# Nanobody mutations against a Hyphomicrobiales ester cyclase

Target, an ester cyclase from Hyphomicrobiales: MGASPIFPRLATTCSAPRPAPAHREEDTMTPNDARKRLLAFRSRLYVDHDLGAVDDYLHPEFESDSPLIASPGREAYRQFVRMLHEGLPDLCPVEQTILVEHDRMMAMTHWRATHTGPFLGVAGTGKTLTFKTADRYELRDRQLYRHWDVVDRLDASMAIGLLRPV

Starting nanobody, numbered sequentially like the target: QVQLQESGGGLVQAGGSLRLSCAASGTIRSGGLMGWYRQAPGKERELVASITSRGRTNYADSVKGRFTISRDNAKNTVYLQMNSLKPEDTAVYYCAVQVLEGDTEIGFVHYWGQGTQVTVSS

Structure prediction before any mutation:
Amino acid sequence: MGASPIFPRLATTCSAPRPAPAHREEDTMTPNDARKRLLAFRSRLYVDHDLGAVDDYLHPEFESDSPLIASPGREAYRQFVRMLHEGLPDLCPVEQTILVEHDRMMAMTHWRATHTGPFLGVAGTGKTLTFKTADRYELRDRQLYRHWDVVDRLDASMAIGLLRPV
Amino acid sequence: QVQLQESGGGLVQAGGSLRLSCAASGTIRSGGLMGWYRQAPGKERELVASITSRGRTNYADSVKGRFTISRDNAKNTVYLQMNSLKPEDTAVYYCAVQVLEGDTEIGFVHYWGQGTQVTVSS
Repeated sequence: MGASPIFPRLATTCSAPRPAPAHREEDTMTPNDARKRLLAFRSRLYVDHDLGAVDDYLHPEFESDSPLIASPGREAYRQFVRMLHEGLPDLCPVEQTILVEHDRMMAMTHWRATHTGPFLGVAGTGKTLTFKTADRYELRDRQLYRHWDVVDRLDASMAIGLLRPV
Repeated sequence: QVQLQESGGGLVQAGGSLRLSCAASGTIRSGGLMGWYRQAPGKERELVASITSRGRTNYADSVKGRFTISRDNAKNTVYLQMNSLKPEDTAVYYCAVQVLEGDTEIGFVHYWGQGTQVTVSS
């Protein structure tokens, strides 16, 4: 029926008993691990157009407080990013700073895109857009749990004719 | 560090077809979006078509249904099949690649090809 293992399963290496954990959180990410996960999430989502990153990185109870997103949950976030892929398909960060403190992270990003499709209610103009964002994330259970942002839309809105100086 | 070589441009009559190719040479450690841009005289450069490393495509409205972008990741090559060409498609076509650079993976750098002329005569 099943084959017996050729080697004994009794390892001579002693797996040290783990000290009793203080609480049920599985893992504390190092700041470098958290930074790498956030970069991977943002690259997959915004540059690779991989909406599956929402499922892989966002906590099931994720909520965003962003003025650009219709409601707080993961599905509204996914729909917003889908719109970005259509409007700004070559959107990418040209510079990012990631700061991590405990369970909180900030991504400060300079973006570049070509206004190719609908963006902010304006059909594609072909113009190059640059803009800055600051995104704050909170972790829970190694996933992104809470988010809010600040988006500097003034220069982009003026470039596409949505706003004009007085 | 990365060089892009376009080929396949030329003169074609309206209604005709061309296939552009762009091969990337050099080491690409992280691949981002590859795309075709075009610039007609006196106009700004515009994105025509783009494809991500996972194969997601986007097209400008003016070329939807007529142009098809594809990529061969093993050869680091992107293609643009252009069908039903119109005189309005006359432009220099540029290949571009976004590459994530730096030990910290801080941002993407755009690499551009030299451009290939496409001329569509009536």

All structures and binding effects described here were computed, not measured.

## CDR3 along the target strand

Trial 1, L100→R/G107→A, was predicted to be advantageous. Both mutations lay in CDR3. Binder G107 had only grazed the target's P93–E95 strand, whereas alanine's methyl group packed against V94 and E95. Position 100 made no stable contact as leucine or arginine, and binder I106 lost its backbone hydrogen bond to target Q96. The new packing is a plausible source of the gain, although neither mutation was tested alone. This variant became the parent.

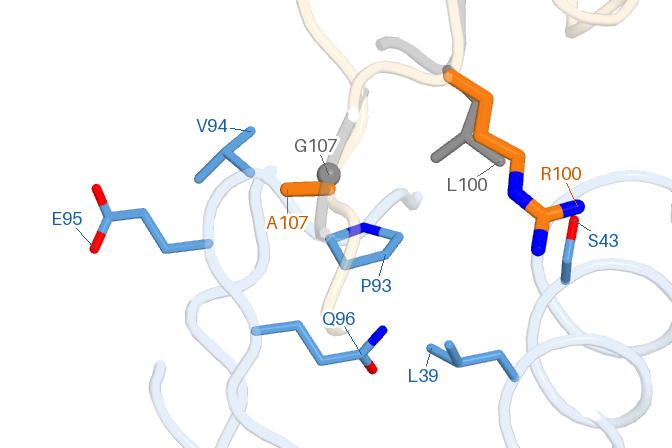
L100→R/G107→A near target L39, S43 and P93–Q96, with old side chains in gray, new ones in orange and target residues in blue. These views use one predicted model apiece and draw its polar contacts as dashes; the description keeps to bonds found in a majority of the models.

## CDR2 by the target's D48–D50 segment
──────────────────────────────
• **How to complete this task**: If a line of the data above holds the string "Repeated", count it, then give only the final number.

• **Solved problem**: 2